DATA FOR ANALYSIS START

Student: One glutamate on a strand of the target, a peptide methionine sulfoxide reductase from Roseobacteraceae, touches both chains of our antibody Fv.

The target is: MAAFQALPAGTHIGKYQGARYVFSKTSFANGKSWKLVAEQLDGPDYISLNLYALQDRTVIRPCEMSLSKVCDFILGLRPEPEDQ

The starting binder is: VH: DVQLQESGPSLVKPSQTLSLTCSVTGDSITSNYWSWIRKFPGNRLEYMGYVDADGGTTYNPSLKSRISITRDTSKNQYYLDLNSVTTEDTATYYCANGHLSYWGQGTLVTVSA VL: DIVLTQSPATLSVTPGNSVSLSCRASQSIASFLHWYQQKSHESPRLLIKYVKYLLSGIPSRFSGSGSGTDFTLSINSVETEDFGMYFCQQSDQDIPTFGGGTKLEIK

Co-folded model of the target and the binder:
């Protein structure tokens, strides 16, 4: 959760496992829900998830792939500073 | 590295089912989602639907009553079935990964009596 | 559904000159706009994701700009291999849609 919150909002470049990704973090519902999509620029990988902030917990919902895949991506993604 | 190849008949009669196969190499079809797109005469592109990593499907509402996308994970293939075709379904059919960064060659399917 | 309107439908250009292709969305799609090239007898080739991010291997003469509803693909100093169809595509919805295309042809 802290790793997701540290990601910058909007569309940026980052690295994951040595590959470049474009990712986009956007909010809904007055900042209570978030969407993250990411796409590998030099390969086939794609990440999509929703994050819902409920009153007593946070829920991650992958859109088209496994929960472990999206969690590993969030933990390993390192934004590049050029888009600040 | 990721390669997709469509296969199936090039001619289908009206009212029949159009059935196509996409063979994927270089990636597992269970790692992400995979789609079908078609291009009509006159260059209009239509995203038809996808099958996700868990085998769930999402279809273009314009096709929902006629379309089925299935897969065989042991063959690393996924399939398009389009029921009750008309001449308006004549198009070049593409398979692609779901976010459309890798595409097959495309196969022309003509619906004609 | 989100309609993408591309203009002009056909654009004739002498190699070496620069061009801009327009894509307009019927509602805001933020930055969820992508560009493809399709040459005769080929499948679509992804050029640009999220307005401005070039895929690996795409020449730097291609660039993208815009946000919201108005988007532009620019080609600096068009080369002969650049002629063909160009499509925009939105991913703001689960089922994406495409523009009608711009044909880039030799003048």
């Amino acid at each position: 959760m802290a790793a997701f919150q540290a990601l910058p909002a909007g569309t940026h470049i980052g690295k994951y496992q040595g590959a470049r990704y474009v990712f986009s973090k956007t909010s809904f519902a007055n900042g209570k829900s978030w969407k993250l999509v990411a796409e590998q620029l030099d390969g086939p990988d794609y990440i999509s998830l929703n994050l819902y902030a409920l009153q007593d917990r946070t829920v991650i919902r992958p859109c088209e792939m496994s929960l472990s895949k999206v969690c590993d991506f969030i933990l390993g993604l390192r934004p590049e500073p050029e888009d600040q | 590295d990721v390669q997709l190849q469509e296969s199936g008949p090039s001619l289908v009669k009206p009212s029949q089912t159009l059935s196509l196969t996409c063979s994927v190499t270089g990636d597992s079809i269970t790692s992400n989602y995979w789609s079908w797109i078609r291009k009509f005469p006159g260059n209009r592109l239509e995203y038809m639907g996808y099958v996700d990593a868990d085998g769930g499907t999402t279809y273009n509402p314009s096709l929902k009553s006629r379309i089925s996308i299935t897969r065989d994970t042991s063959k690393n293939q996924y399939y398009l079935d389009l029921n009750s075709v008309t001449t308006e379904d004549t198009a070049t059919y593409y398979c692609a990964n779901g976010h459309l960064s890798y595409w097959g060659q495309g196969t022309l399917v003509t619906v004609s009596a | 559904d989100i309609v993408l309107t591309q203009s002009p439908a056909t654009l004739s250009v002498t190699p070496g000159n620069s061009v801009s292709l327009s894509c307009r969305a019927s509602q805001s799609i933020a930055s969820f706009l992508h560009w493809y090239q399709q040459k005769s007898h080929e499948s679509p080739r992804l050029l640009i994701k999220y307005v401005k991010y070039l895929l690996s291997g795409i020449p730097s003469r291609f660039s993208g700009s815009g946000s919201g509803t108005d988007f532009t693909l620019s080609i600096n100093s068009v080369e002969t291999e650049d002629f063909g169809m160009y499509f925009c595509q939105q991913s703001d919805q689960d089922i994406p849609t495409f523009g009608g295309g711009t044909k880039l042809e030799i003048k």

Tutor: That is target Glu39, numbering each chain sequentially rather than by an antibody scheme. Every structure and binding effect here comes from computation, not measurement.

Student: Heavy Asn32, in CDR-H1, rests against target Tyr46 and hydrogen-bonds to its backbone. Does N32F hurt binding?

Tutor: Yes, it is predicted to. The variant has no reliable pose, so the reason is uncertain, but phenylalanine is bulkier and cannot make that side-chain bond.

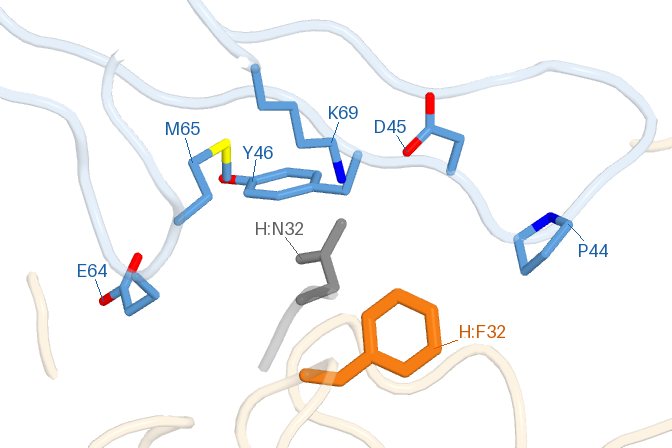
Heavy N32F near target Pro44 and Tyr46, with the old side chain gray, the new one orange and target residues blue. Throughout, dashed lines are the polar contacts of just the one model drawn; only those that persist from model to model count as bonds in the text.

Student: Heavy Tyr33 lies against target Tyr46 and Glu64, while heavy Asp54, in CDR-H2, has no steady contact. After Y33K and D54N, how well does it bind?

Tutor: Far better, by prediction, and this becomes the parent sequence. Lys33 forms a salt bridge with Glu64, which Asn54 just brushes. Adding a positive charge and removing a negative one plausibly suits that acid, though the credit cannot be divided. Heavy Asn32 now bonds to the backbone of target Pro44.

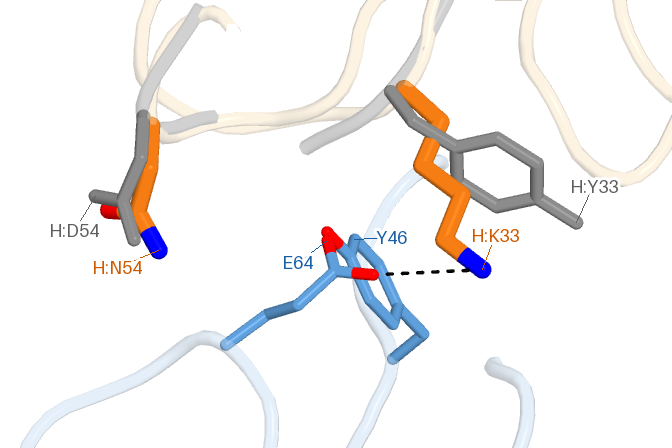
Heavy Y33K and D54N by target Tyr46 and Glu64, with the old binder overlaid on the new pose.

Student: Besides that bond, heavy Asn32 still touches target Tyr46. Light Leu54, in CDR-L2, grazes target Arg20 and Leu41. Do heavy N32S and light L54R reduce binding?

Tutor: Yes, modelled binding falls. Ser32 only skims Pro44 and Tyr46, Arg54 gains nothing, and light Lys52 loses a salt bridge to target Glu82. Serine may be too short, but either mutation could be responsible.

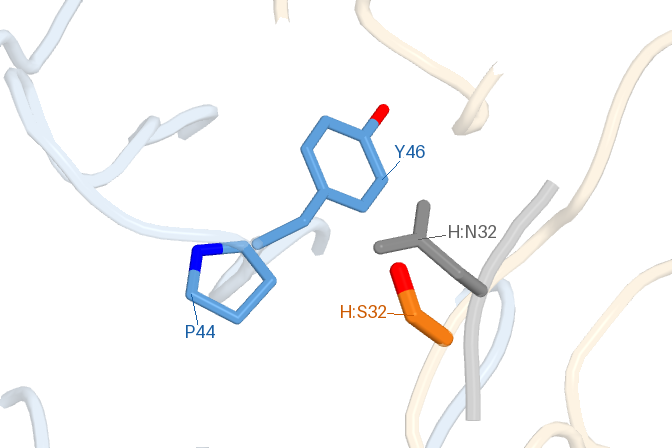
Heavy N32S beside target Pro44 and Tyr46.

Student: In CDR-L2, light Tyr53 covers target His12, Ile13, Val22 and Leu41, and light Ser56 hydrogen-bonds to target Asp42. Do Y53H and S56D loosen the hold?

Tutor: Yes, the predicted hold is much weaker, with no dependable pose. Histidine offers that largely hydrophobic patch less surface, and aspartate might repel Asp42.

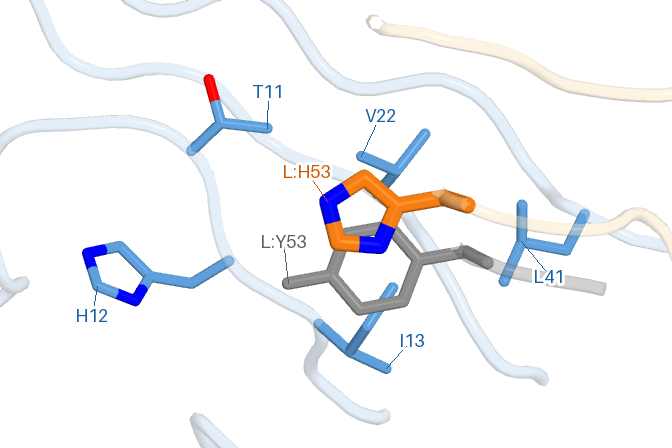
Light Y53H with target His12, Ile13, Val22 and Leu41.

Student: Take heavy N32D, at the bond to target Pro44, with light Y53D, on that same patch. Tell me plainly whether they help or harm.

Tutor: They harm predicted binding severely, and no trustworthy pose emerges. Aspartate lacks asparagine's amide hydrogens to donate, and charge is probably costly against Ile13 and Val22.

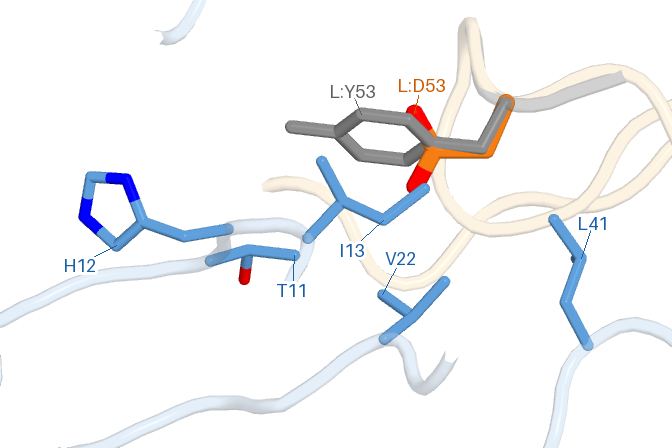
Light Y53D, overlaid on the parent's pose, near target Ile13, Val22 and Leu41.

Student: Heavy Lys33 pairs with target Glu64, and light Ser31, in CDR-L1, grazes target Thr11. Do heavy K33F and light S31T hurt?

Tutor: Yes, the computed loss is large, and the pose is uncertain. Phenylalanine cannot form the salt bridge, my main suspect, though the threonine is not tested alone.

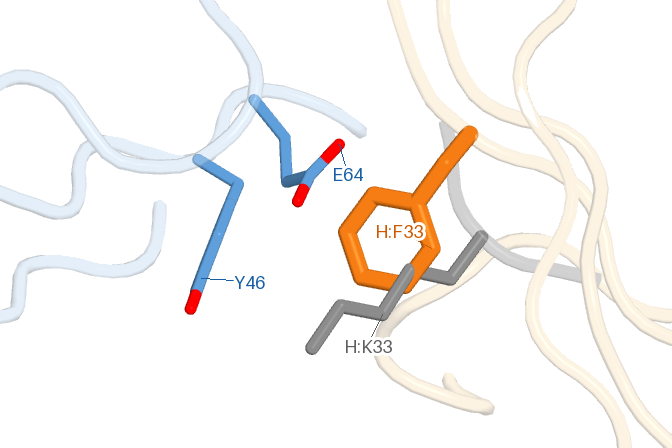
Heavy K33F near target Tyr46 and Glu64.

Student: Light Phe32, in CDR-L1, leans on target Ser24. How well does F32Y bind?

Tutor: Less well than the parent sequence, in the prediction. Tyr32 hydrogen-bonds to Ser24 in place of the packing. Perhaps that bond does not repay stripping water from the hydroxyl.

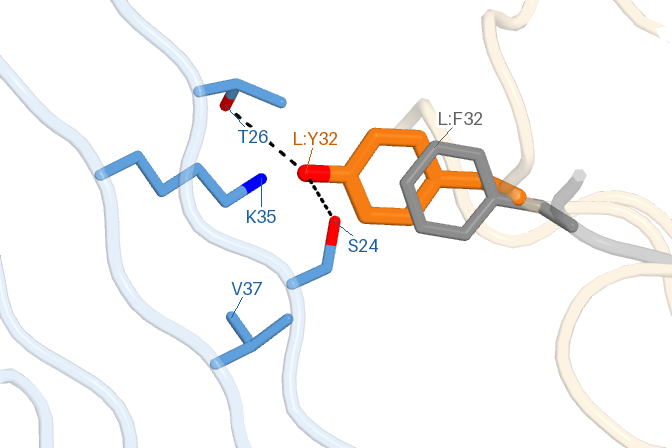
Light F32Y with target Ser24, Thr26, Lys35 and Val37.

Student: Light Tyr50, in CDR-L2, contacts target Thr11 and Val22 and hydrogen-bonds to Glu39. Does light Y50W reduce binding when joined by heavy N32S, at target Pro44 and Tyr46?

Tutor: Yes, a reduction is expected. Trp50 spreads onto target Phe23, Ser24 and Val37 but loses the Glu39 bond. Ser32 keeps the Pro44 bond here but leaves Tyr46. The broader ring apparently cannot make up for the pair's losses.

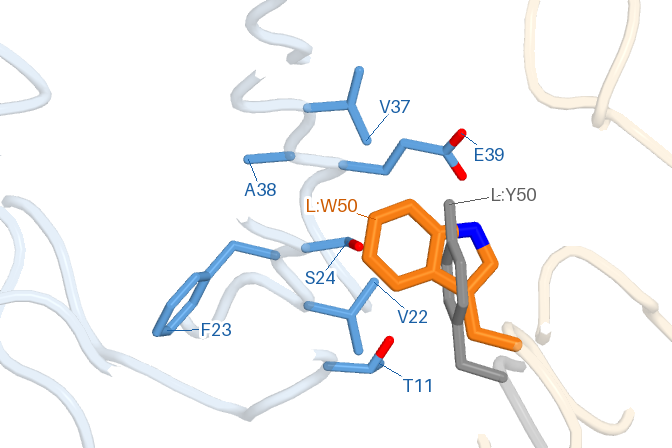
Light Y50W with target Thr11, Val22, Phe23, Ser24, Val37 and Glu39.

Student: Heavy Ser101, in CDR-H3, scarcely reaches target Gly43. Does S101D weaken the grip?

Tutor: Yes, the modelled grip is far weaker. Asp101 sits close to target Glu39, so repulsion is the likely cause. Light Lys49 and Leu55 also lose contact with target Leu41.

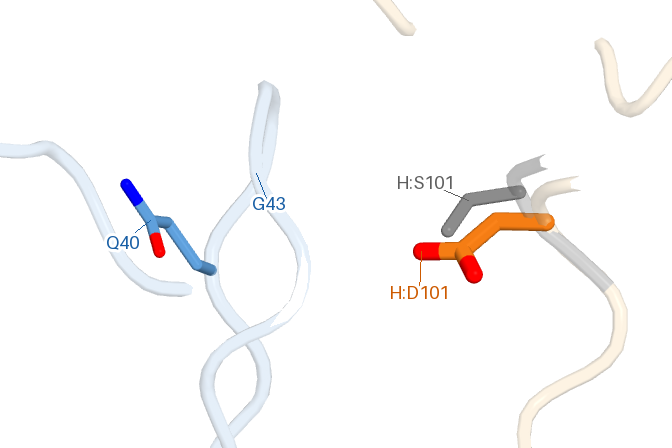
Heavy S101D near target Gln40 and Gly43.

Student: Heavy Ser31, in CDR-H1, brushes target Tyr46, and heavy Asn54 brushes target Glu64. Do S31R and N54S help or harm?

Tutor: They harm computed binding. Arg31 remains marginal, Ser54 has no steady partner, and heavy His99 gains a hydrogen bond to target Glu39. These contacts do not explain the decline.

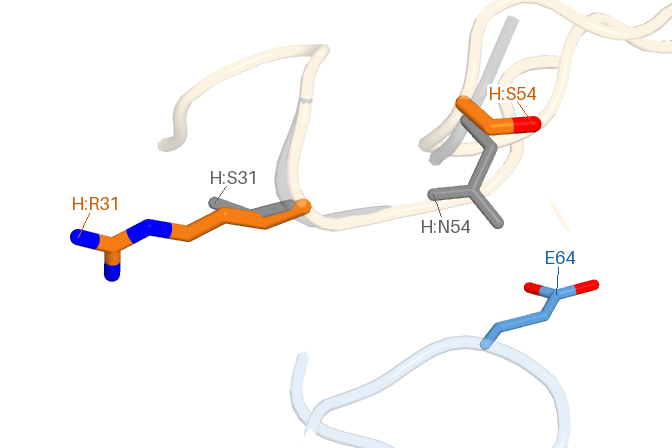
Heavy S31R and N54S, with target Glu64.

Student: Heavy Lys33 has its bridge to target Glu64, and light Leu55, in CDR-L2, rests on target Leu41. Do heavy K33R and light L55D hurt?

DATA FOR ANALYSIS END

--- YOUR TASK ---
Restate the lines above from the one containing "Tutor: That is" through the one containing "Tutor: Yes, the predicted", inclusive, exactly and without pictures.

--- FINISHED TASK ---
Tutor: That is target Glu39, numbering each chain sequentially rather than by an antibody scheme. Every structure and binding effect here comes from computation, not measurement.

Student: Heavy Asn32, in CDR-H1, rests against target Tyr46 and hydrogen-bonds to its backbone. Does N32F hurt binding?

Tutor: Yes, it is predicted to. The variant has no reliable pose, so the reason is uncertain, but phenylalanine is bulkier and cannot make that side-chain bond.

Heavy N32F near target Pro44 and Tyr46, with the old side chain gray, the new one orange and target residues blue. Throughout, dashed lines are the polar contacts of just the one model drawn; only those that persist from model to model count as bonds in the text.

Student: Heavy Tyr33 lies against target Tyr46 and Glu64, while heavy Asp54, in CDR-H2, has no steady contact. After Y33K and D54N, how well does it bind?

Tutor: Far better, by prediction, and this becomes the parent sequence. Lys33 forms a salt bridge with Glu64, which Asn54 just brushes. Adding a positive charge and removing a negative one plausibly suits that acid, though the credit cannot be divided. Heavy Asn32 now bonds to the backbone of target Pro44.

Heavy Y33K and D54N by target Tyr46 and Glu64, with the old binder overlaid on the new pose.

Student: Besides that bond, heavy Asn32 still touches target Tyr46. Light Leu54, in CDR-L2, grazes target Arg20 and Leu41. Do heavy N32S and light L54R reduce binding?

Tutor: Yes, modelled binding falls. Ser32 only skims Pro44 and Tyr46, Arg54 gains nothing, and light Lys52 loses a salt bridge to target Glu82. Serine may be too short, but either mutation could be responsible.

Heavy N32S beside target Pro44 and Tyr46.

Student: In CDR-L2, light Tyr53 covers target His12, Ile13, Val22 and Leu41, and light Ser56 hydrogen-bonds to target Asp42. Do Y53H and S56D loosen the hold?

Tutor: Yes, the predicted hold is much weaker, with no dependable pose. Histidine offers that largely hydrophobic patch less surface, and aspartate might repel Asp42.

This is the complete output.